Q: We bought a vacation/rental condo at the end of last year. What can we write off and how should this property be setup to gain tax advantages? Our AGI is over the limit.
--Nancy
The following answer was provided by Mark Misselbeck, CPA, Levine Katz Nannis & Solomon PC, Needham.
A: You have wandered into the Vacation Home Rules Area of Tax Law. From your question, it cannot be determined if this will solely be a rental property or partially rented and partially used for you own vacations (I suspect that the second circumstance applies). If it is solely a rental property, you would report it on Schedule E, depreciate the condo cost over 27.5 years using straight line depreciation (unless it is outside of the U.S., in which case it is depreciated over 40 years), on a mid-month convention. All expenses would be claimed against the rent income. If you are active in managing the property, you may claim losses of as much as $ 25,000/yr., provided your Adjusted Gross Income is under $ 100,000, before taking the rental activity into account. Prepare Form 8582 to calculate the allowable loss.

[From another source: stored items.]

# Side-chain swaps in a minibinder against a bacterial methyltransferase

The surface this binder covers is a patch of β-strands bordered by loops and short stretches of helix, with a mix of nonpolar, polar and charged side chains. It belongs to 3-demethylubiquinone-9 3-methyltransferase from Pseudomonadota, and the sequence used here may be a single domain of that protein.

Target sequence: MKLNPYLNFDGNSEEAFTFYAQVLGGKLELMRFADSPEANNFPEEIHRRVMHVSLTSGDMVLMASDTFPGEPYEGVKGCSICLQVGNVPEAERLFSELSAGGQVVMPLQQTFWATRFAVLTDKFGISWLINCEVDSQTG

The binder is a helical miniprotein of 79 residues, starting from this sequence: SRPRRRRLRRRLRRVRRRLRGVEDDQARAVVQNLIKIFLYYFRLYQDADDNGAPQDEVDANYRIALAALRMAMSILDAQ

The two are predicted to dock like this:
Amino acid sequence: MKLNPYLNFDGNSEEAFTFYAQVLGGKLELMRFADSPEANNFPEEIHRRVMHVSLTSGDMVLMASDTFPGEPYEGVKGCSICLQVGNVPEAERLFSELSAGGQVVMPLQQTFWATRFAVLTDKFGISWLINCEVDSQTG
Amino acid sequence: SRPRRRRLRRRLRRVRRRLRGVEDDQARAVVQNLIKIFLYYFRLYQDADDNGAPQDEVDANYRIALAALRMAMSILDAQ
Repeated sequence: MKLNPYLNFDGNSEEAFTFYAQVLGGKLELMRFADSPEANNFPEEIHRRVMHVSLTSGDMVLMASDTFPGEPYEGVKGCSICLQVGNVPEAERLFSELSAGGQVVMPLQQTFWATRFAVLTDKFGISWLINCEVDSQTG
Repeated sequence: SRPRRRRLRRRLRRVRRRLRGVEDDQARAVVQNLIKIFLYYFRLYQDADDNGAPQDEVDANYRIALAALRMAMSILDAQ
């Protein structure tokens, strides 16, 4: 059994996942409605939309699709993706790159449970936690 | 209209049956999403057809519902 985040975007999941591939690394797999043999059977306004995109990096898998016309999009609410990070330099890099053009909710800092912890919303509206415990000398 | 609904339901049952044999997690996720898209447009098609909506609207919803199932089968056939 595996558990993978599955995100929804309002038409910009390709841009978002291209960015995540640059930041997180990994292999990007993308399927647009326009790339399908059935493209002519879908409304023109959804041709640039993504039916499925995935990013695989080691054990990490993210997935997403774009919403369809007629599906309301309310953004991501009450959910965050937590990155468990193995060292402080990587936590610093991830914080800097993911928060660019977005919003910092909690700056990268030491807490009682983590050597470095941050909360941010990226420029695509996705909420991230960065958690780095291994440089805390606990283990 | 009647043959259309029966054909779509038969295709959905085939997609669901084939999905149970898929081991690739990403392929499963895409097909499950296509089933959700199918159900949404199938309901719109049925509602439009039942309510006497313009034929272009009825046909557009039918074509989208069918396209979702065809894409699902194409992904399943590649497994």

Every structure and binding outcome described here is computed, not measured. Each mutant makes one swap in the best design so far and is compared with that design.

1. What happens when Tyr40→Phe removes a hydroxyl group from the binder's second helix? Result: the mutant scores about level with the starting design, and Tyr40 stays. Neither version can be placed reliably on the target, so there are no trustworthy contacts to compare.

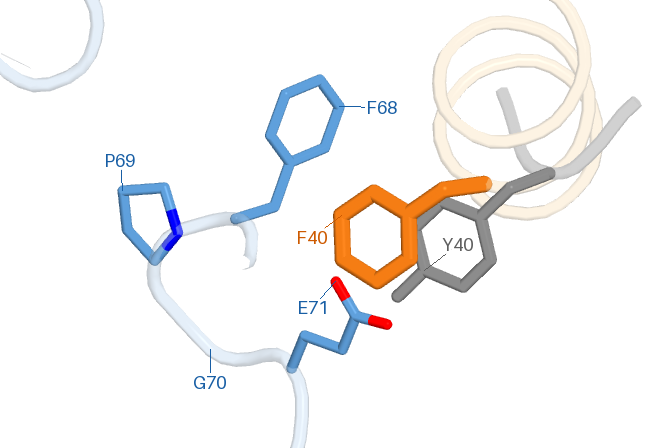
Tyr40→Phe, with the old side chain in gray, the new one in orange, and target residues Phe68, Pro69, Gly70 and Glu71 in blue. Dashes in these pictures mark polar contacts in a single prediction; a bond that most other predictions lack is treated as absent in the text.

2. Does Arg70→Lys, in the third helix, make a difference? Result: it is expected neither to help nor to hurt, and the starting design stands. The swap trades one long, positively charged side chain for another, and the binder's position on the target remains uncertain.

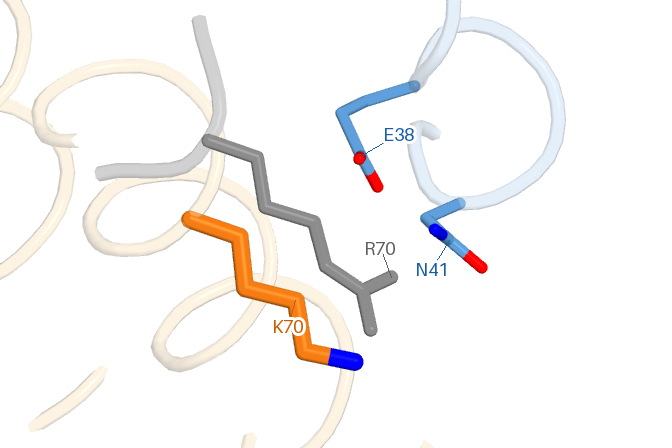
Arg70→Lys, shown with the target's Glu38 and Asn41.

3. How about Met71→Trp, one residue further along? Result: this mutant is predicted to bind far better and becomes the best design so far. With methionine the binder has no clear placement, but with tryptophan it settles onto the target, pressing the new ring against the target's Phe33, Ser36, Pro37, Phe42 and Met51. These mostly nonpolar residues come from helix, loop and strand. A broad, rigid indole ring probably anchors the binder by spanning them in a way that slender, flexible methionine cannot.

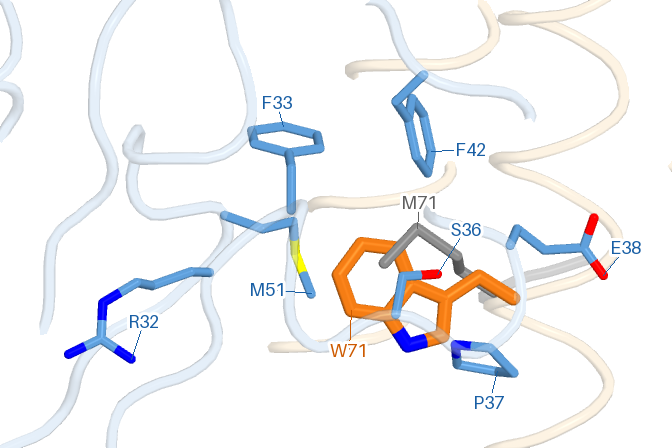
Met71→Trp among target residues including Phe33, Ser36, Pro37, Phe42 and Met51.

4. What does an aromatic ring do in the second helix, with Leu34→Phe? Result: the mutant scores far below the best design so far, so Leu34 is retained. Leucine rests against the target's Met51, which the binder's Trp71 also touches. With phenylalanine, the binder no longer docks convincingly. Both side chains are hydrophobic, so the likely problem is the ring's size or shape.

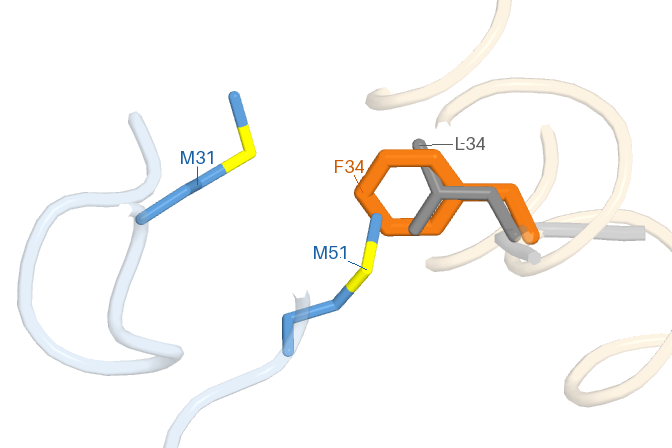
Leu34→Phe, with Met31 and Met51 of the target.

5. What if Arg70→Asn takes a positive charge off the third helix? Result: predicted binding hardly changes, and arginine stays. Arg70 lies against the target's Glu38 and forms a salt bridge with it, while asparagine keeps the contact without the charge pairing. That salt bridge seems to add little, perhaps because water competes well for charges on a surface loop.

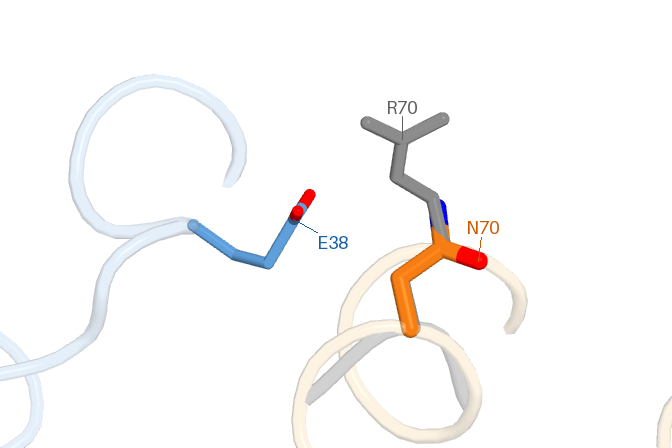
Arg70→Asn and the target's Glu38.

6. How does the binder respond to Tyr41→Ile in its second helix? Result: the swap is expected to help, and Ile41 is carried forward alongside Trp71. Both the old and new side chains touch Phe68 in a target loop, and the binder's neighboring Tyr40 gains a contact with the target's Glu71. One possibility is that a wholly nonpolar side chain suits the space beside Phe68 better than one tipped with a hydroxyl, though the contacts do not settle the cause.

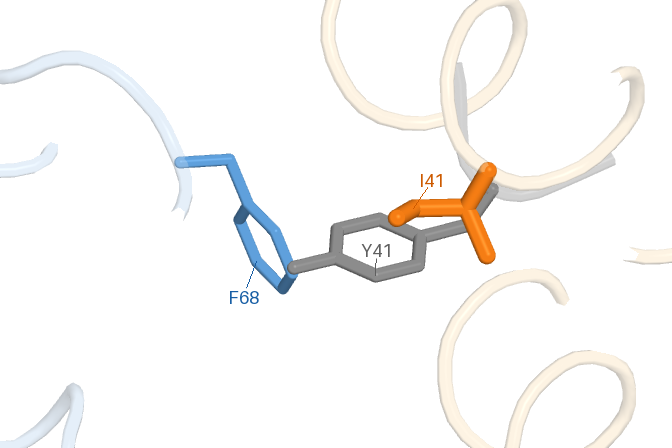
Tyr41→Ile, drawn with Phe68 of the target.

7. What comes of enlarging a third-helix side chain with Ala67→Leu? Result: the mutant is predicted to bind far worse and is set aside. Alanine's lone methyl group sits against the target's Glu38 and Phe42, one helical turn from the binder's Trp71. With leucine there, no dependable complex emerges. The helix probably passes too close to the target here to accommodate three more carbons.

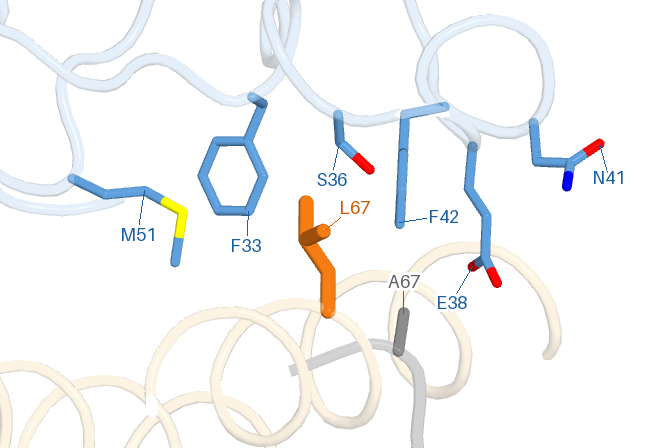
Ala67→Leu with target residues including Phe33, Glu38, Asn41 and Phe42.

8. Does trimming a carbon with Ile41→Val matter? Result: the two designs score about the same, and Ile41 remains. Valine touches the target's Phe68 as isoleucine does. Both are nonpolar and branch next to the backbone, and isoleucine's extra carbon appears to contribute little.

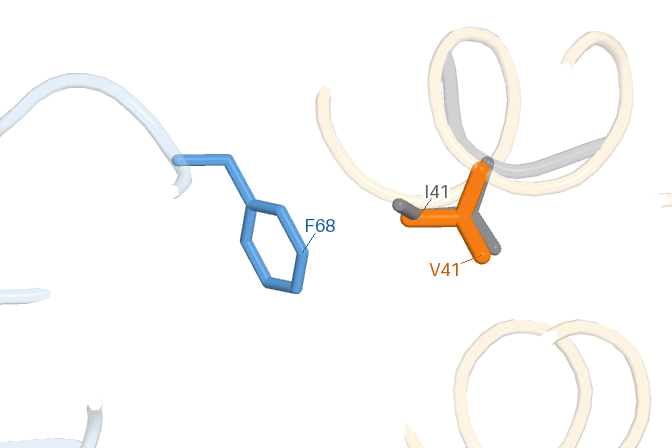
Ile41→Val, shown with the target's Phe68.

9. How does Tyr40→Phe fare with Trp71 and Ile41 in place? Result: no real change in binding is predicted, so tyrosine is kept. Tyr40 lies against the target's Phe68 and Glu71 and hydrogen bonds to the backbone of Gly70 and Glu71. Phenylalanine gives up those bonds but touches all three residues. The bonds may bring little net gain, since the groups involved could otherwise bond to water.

If you use it for YOUR vacations, as well as renting it out, the rules are more complex. If you rent for no more than 14 days, do not report the rents and claim mortgage interest (as a second home) and real estate taxes on your Schedule A. If you use it personally for no more than 14 days (or, if longer, 10% of the number of days that the property has been rented for the year), then report the rents and claim 100% of the expenses on Schedule E. If you rent it for more than 14 days AND use it more than the allowed period (14 days or 10%, as described, above), you must allocate the expenses, including depreciation, based on the rental days vs. the personal use days. The IRS has a publication that gives you the details and worksheets that can be down loaded from their web site (irs.gov) that goes into detail regarding the rental rules for vacation property - Publication 527.